From that wine list I selected a $27 dolcetto. I’ve never had a bad dolcetto, but this one tasted funny to me and to my pal. Now, sending back wine is just about my least favorite restaurant-related activity; in my whole life I think I’ve done it twice. But we sent this one back, and our waiter could not have been more gracious.
Then, we hit him another challenge: Could he tell us the difference between Sacramone’s “cheese pie” and its “Mama’s Old-Fashioned pie,” both of which are made in the coal-burning oven. Both, according to the menu, involve homemade mozzarella and San Marzano tomatoes, and both the same price, $9.50 for a small. “The cheese pie has shredded mozzarella,” our waiter told us, “the Mama’s has sliced.” I wasn’t sure what would be the effect of these divergent methods of deploying cheese, so we ordered both of them. Our waiter seemed to approve of our little experiment.
(After the fact, I emailed Sacramone’s and got a more detailed explanation: For the cheese pie, the rolled-out dough is topped first with shredded mozzarella, then pureed tomatoes, then a sprinkling of Parmesan and oregano.
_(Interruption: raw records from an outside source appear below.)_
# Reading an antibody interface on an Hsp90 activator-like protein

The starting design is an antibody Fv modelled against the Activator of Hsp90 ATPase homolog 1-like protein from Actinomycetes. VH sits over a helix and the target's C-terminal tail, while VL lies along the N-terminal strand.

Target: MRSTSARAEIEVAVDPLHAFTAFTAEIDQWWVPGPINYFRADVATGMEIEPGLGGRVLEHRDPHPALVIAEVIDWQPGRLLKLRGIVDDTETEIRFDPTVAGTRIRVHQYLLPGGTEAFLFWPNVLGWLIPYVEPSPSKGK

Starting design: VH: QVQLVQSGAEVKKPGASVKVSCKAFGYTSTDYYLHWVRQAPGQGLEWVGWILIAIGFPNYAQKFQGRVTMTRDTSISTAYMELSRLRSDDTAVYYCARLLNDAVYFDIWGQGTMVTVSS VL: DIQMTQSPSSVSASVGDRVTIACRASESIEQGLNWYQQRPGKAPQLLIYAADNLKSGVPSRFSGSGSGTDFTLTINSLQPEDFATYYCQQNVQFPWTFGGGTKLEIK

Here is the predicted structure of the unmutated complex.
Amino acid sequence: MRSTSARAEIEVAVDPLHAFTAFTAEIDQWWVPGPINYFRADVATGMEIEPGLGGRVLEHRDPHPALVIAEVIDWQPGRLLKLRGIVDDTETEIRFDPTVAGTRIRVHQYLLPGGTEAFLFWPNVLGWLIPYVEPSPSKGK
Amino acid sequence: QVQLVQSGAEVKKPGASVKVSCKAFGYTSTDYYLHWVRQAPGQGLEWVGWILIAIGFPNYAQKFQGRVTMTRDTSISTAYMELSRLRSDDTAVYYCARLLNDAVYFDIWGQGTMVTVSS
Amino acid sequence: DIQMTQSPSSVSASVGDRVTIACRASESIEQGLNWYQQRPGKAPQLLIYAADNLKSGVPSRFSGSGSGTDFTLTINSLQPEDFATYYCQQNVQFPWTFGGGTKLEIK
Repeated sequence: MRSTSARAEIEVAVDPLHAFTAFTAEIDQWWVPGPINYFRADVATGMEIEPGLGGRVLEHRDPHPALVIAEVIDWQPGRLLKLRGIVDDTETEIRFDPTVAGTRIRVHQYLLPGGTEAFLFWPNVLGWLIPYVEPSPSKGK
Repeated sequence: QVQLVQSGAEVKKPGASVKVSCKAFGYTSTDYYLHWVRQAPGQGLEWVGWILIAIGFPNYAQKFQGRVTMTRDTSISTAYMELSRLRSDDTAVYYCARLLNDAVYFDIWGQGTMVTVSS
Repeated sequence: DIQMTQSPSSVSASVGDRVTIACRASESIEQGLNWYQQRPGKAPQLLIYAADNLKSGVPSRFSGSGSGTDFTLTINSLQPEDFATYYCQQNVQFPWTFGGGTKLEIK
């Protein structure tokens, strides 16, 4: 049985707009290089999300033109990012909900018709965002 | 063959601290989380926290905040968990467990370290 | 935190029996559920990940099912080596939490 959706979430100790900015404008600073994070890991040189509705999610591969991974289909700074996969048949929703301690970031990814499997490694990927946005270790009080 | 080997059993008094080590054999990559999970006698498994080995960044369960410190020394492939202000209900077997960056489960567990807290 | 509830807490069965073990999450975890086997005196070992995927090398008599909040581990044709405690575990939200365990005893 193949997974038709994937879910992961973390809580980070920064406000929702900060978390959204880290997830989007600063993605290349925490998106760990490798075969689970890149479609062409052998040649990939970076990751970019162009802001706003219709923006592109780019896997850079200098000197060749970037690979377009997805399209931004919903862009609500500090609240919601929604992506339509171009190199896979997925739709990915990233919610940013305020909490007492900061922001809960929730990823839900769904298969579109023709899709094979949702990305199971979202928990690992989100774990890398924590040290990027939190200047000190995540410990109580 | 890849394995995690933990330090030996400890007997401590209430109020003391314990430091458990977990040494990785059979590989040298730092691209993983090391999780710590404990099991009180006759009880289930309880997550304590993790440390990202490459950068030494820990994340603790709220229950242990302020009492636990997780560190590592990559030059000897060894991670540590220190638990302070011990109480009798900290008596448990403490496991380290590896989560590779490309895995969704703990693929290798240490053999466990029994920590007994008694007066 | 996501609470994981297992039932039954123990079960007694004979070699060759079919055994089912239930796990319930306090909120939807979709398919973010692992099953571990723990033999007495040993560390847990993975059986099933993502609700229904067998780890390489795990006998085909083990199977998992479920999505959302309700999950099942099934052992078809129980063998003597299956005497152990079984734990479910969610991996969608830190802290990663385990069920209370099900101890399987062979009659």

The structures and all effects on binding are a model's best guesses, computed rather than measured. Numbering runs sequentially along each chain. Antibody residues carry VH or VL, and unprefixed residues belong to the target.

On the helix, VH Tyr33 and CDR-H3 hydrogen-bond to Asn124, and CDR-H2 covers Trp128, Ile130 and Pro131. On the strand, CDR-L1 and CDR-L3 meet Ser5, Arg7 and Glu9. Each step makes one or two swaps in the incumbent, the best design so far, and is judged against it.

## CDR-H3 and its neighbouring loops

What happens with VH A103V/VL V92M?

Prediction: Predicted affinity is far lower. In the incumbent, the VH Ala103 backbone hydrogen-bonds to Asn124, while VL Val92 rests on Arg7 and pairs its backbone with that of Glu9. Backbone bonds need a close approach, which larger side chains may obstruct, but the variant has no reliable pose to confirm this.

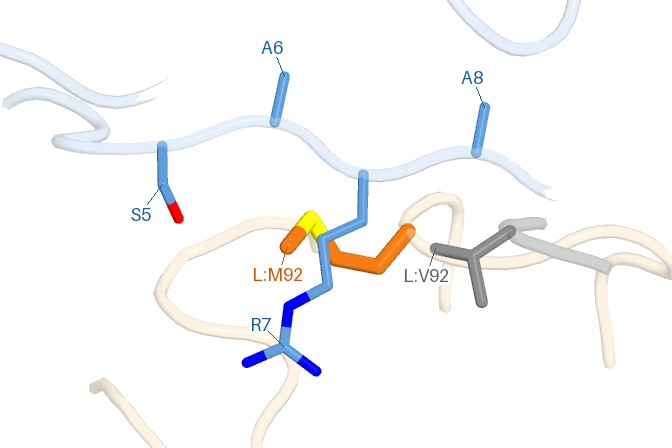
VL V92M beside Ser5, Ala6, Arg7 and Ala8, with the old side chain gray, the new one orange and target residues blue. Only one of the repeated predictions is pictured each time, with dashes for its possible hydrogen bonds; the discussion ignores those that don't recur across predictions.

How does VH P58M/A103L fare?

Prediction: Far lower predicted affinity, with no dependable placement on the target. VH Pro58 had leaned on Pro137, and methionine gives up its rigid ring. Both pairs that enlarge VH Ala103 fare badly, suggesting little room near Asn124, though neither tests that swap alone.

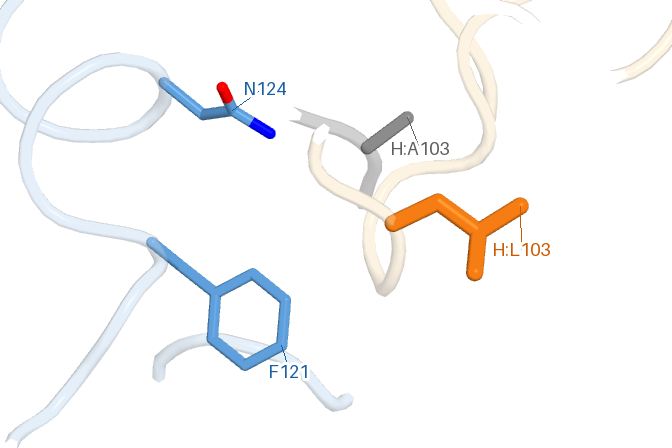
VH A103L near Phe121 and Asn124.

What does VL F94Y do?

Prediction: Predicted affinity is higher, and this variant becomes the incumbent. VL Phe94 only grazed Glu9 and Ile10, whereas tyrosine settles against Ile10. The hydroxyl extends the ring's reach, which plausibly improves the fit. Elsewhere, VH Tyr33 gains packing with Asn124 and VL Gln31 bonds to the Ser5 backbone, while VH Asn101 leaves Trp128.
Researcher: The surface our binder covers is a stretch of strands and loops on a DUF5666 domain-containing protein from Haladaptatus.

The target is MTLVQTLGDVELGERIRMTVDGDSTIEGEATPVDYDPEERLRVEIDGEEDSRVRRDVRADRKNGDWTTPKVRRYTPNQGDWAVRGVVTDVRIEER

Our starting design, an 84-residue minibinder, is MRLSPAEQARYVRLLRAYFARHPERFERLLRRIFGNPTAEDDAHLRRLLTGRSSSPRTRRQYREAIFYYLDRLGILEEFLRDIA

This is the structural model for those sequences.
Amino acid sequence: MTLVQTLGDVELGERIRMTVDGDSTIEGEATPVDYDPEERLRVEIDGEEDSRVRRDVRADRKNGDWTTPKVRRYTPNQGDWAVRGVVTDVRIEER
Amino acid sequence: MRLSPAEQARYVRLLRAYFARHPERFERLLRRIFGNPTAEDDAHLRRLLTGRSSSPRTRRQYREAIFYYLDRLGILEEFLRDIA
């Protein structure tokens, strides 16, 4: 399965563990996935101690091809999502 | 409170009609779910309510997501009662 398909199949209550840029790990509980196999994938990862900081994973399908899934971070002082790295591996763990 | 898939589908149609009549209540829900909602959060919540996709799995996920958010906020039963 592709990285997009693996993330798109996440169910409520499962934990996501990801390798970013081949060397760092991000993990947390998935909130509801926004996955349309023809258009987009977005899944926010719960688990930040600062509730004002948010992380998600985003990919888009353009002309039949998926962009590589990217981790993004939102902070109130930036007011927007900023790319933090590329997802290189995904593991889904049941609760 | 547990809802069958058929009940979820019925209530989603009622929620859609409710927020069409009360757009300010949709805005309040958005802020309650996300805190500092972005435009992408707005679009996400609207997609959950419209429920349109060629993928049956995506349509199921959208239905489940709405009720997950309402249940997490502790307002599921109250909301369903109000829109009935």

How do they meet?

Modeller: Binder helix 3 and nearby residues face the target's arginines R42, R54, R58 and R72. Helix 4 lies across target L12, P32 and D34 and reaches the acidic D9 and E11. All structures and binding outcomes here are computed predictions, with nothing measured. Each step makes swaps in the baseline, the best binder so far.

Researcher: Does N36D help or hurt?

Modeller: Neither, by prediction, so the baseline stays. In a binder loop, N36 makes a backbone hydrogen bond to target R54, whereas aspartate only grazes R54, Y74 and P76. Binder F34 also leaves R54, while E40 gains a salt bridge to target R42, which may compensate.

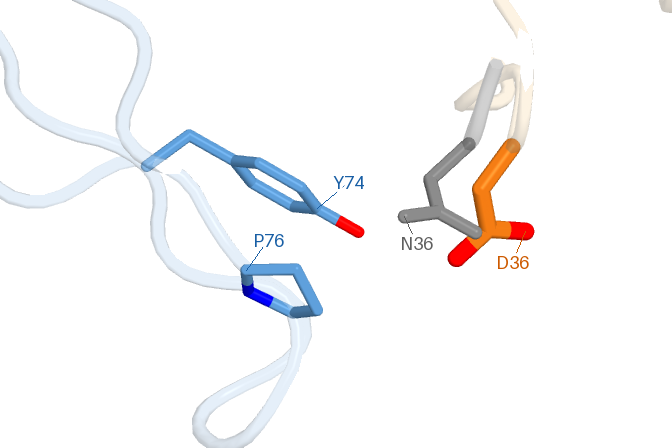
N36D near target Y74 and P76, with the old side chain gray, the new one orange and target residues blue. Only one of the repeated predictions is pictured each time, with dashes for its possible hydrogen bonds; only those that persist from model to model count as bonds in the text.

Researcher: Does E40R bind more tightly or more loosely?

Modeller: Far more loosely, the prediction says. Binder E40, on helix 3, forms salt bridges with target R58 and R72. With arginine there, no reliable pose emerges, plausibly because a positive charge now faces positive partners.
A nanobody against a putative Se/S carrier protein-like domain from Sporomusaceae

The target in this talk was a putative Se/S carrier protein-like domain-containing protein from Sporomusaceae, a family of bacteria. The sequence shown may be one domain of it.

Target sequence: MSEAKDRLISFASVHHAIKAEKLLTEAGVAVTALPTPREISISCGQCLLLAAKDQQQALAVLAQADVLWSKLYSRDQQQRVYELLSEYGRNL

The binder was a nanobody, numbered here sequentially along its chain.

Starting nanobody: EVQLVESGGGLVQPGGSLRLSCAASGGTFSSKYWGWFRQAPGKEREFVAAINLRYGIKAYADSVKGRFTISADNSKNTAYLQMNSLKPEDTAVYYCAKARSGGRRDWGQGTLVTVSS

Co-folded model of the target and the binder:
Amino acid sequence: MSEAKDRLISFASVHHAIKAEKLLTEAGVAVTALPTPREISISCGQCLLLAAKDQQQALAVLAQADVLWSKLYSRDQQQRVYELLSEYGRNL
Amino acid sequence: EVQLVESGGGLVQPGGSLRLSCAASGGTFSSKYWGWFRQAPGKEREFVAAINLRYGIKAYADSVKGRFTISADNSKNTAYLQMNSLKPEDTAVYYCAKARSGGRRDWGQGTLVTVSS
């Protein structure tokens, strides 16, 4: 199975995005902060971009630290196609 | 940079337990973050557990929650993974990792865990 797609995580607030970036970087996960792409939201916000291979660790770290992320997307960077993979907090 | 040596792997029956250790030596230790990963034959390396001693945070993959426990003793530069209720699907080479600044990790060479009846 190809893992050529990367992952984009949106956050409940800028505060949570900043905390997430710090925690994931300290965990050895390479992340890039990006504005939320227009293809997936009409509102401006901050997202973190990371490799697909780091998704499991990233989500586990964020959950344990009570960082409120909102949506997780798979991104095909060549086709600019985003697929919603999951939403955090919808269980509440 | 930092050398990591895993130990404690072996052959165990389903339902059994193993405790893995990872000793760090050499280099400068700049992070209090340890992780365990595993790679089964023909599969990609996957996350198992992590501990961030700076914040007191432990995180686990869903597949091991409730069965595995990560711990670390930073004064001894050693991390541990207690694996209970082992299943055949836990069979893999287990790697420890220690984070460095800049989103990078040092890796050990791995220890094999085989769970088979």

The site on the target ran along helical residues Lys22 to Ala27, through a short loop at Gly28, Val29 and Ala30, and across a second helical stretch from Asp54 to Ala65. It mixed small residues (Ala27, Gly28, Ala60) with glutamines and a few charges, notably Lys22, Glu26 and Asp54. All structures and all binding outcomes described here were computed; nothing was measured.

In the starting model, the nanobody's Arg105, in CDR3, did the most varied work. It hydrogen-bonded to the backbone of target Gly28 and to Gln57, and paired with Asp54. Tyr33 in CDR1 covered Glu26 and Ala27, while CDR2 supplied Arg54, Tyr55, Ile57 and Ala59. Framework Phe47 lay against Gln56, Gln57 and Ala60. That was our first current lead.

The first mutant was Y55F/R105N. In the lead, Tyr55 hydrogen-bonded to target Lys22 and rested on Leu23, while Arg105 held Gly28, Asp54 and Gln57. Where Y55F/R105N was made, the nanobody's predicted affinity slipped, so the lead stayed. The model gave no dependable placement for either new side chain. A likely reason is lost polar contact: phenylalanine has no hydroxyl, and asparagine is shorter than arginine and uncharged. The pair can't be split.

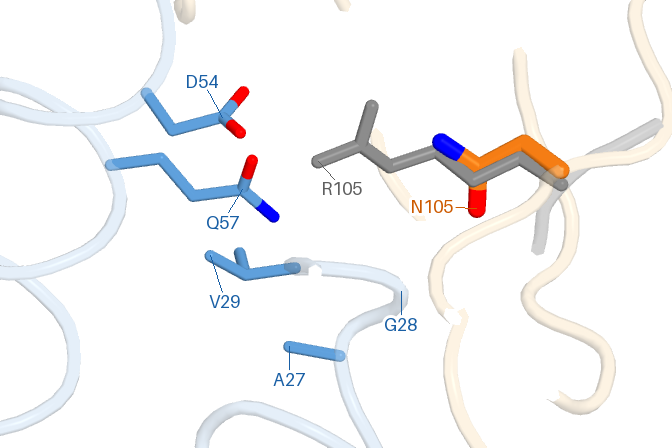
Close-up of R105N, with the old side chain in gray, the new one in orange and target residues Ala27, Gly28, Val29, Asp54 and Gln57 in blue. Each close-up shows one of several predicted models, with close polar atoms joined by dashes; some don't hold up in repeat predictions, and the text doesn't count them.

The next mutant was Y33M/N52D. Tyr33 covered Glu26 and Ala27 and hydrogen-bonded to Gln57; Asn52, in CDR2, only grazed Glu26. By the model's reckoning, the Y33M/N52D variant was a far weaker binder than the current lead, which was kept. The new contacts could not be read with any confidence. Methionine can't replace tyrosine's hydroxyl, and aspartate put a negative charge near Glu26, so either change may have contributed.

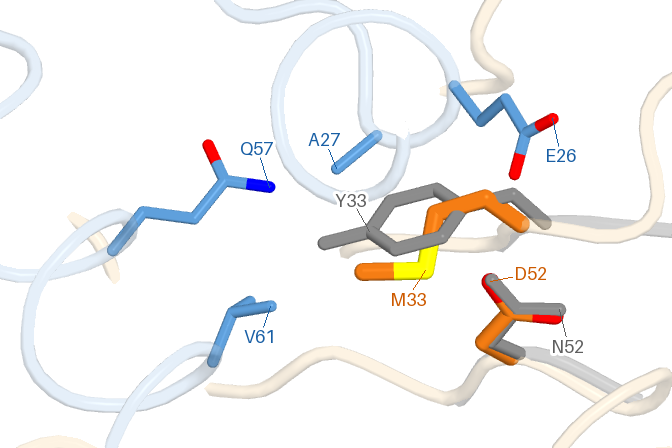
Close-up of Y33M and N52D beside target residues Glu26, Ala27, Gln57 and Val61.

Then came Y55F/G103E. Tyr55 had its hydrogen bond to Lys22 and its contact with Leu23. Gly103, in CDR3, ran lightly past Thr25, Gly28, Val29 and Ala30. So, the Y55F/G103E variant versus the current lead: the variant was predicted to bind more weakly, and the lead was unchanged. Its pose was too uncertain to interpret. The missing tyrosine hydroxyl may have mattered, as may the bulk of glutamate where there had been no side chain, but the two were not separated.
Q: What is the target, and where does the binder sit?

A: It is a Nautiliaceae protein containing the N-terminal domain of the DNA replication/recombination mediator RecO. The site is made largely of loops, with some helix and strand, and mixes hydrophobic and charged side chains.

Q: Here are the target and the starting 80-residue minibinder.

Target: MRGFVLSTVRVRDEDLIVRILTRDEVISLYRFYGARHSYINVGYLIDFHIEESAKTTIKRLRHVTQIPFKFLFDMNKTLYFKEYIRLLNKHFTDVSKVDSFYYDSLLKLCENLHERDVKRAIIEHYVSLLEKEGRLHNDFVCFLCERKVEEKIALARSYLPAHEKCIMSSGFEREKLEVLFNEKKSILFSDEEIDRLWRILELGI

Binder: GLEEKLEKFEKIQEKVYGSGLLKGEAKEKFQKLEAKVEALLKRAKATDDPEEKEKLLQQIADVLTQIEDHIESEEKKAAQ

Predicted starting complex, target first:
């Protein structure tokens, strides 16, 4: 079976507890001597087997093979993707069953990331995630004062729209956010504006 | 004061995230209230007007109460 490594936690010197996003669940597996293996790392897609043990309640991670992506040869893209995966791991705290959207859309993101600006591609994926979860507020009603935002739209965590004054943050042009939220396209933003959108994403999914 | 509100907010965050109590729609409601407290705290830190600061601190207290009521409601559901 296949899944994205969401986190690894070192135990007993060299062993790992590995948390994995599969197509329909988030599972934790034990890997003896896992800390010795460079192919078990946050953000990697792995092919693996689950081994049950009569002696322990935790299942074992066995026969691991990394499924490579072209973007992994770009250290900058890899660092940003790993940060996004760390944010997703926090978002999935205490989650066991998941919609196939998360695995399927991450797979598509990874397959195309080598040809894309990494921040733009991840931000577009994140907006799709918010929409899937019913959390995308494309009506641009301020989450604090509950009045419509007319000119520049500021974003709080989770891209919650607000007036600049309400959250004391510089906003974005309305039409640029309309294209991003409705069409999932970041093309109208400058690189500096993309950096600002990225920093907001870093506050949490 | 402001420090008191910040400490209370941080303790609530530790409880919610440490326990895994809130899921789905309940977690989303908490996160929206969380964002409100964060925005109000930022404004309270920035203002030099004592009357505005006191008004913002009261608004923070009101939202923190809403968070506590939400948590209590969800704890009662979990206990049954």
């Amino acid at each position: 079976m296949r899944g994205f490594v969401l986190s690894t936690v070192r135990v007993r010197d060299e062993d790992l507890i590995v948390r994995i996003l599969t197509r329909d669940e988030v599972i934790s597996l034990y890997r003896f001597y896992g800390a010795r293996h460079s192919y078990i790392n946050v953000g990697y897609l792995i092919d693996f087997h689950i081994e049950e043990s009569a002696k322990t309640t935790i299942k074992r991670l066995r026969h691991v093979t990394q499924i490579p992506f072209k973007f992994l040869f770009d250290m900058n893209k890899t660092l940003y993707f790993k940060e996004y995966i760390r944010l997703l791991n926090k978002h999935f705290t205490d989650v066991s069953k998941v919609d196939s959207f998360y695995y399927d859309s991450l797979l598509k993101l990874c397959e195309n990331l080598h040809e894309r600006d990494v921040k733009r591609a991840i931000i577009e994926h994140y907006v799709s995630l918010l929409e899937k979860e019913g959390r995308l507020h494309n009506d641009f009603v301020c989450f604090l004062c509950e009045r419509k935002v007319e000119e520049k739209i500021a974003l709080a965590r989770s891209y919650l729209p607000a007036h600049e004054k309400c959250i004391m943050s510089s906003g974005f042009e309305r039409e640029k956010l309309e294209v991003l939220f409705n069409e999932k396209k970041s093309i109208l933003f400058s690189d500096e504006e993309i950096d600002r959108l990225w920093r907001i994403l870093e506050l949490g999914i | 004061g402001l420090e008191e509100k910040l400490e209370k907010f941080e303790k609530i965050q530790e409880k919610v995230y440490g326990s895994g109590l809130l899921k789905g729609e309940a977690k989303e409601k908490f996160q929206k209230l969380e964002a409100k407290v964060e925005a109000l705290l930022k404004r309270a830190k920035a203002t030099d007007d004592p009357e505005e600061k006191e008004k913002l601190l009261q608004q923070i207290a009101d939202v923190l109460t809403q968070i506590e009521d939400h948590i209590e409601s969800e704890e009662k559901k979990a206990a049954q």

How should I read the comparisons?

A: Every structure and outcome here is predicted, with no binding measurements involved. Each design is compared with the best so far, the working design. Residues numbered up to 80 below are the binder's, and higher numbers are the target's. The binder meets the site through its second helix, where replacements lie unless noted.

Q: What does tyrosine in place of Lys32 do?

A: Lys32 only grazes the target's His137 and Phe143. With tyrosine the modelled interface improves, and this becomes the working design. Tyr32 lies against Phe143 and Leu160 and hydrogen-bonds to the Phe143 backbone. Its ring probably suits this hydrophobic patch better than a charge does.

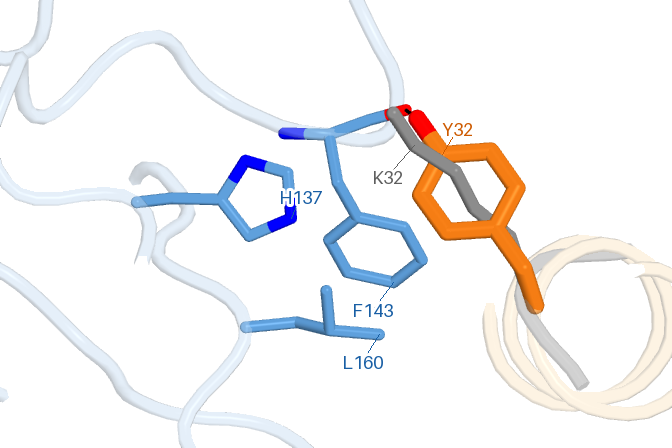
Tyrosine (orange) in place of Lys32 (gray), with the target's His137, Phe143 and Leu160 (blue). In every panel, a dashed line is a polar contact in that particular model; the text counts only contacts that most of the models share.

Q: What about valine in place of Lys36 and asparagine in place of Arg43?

For Mama’s, right, the dough is topped first with hand-crushed San Marzano tomatoes, then slices of fresh mozzarella, then fresh garlic and basil.)
We enjoyed both pies, though gave a slight edge to Mama’s. The highlights of the meal, though, were the appetizers. A specials menu listed a tomato salad, topped with feta, featuring tomatoes from Sacramone’s own garden (located somewhere in Pennsylvania). It was delicious, the tomatoes interspersed with red onion and red peppers. Even better were the fried baby artichokes.
Sacramone’s is at 2366 Hempstead Tpke., East Meadow, 516-513-1919.